Items from a dataset

------------------------------

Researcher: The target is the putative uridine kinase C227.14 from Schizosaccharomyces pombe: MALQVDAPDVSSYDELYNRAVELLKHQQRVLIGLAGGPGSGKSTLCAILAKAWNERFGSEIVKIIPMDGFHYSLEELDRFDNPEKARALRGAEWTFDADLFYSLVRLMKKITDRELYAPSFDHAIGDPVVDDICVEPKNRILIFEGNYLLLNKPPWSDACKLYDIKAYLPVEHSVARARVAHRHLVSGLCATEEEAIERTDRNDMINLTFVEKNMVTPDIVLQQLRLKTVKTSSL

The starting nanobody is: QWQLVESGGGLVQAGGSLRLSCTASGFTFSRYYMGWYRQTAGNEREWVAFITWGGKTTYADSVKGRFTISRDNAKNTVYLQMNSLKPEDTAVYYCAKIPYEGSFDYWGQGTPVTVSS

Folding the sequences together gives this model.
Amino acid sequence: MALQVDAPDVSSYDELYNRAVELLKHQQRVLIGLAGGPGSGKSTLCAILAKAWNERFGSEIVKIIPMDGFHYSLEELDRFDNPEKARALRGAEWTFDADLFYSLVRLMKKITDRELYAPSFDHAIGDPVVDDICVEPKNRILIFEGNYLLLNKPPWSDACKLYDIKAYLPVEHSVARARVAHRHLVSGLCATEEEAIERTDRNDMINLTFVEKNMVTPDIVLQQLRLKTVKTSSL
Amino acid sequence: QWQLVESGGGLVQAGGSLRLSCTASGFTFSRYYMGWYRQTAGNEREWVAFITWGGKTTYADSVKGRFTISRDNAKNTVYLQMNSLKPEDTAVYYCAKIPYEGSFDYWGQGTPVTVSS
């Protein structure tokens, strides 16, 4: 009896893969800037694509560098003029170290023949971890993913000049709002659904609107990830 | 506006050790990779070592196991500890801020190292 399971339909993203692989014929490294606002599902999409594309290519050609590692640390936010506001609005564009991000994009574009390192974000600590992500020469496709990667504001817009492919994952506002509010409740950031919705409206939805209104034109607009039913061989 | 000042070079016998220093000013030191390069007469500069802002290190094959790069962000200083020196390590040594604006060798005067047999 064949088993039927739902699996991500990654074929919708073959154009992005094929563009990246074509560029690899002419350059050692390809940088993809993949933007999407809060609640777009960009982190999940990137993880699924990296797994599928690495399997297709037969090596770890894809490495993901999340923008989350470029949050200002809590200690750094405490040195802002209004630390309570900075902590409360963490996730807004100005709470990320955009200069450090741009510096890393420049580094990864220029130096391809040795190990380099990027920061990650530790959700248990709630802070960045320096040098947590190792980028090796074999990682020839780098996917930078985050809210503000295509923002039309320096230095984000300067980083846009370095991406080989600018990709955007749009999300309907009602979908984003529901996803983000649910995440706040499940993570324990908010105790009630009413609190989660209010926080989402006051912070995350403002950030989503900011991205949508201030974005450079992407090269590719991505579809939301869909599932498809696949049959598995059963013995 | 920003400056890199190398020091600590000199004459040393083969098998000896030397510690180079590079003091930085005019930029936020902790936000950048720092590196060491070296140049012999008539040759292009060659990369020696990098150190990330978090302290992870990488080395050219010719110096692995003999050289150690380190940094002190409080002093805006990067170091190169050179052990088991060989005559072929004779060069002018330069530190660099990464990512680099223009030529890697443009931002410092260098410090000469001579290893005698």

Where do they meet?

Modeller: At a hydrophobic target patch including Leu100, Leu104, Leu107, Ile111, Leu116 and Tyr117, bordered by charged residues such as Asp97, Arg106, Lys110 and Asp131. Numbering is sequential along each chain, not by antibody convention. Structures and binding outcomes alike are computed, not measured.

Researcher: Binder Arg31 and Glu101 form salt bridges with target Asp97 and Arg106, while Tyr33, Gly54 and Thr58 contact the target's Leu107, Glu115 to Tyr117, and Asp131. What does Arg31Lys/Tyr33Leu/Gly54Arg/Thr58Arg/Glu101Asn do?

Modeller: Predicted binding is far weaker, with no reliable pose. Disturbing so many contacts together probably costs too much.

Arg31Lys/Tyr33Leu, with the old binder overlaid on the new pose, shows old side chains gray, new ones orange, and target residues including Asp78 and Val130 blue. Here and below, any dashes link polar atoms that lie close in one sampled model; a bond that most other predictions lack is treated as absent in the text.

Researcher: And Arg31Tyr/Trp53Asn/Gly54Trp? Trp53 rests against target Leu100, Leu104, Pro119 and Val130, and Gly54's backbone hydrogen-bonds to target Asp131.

------------------------------

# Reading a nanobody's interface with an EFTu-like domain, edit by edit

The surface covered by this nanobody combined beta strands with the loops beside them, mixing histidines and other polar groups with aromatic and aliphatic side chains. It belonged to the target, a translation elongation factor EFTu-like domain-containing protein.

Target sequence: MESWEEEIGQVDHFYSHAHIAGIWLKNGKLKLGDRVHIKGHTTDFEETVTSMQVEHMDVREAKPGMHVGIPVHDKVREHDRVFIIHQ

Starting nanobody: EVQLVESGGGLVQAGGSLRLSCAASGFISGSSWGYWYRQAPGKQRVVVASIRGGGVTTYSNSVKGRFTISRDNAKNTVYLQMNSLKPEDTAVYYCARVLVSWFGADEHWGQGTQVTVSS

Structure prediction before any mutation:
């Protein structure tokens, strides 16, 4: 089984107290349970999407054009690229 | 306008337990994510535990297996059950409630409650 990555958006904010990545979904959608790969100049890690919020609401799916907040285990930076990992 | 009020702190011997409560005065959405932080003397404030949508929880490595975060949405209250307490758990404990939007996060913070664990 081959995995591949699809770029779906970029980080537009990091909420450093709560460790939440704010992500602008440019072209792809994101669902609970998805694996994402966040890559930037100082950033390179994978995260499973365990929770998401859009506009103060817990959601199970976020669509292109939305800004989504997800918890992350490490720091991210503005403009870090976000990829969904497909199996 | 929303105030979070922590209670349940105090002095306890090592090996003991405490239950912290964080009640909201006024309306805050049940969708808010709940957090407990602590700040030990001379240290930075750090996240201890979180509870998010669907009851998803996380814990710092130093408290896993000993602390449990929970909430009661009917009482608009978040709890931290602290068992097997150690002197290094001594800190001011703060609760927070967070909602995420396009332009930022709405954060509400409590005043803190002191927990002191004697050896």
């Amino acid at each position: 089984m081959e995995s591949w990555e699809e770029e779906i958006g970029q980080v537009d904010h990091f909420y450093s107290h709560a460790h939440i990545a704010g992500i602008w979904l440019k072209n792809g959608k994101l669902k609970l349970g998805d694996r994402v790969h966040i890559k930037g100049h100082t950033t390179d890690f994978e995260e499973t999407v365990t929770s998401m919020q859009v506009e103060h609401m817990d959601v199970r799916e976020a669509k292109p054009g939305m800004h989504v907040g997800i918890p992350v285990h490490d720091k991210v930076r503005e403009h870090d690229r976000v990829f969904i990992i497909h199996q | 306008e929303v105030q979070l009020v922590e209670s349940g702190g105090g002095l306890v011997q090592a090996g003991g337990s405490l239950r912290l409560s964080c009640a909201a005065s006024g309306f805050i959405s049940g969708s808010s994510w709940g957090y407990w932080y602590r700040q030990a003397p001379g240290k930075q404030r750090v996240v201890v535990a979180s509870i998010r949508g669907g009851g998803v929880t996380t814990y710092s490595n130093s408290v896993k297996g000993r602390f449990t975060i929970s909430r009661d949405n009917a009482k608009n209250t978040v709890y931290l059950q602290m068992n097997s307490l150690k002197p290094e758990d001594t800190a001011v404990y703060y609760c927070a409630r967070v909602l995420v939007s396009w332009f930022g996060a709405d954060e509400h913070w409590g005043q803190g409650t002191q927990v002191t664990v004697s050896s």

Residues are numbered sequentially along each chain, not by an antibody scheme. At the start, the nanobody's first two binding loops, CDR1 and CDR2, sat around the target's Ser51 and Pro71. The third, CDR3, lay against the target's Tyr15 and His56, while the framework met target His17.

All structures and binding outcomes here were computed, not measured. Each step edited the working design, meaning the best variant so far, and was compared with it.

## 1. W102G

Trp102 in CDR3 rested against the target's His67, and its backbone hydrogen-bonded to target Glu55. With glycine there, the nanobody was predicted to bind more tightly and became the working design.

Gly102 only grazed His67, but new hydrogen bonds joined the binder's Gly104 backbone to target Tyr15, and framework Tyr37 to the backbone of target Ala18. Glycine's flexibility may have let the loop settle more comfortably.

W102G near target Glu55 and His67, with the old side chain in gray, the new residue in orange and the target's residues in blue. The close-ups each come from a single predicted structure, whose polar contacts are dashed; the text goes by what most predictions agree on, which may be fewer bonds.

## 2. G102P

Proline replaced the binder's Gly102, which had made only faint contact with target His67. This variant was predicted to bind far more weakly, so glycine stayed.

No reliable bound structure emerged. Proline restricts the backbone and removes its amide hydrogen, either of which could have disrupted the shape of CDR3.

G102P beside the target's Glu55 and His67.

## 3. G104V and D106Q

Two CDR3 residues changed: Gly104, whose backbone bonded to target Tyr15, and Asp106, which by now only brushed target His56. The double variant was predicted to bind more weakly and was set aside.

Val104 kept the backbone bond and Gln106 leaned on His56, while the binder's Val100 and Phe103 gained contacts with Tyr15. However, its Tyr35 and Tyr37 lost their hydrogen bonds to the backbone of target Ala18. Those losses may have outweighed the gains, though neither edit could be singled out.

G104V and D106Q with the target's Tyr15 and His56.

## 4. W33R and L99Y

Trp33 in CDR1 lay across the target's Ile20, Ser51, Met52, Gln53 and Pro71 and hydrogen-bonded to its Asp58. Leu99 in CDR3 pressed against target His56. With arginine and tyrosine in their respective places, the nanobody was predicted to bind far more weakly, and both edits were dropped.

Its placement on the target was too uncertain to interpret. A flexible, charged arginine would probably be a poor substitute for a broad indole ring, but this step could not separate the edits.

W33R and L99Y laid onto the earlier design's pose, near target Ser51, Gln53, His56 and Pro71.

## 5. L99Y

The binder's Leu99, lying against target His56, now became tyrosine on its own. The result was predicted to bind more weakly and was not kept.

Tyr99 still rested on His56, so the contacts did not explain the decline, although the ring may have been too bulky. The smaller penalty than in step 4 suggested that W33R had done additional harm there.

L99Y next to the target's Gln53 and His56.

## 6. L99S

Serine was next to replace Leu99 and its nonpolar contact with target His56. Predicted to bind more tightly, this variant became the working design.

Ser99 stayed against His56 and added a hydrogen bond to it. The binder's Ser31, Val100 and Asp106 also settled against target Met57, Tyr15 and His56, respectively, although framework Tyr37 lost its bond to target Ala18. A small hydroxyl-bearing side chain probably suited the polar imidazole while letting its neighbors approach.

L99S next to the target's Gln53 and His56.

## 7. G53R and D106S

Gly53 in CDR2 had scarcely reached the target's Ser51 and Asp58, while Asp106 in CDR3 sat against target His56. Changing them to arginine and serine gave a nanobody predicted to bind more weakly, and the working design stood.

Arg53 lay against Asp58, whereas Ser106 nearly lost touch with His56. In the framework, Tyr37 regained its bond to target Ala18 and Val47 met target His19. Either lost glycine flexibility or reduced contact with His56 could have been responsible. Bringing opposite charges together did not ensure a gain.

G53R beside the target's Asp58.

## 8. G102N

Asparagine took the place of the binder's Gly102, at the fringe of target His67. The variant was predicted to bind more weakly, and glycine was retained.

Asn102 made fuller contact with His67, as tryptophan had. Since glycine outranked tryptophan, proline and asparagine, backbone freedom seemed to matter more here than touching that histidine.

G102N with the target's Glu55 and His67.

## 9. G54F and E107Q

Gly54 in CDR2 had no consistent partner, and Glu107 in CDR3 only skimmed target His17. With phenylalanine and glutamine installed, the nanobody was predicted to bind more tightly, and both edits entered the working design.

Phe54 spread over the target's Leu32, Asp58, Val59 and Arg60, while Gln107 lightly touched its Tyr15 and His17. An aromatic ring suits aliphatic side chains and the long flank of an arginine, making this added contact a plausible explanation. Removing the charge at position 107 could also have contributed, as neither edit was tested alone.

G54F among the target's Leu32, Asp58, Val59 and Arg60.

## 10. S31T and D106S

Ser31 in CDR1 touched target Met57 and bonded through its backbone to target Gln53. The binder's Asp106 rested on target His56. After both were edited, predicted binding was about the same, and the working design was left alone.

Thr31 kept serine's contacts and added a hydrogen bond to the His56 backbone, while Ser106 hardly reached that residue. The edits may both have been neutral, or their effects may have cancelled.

------------------------------

_Your goal_: Please make an exact copy of the lines above from the line with "All structures and" through the line with "Gly102 only grazed", both ends included.

_Finished task_:
All structures and binding outcomes here were computed, not measured. Each step edited the working design, meaning the best variant so far, and was compared with it.

## 1. W102G

Trp102 in CDR3 rested against the target's His67, and its backbone hydrogen-bonded to target Glu55. With glycine there, the nanobody was predicted to bind more tightly and became the working design.

Gly102 only grazed His67, but new hydrogen bonds joined the binder's Gly104 backbone to target Tyr15, and framework Tyr37 to the backbone of target Ala18. Glycine's flexibility may have let the loop settle more comfortably.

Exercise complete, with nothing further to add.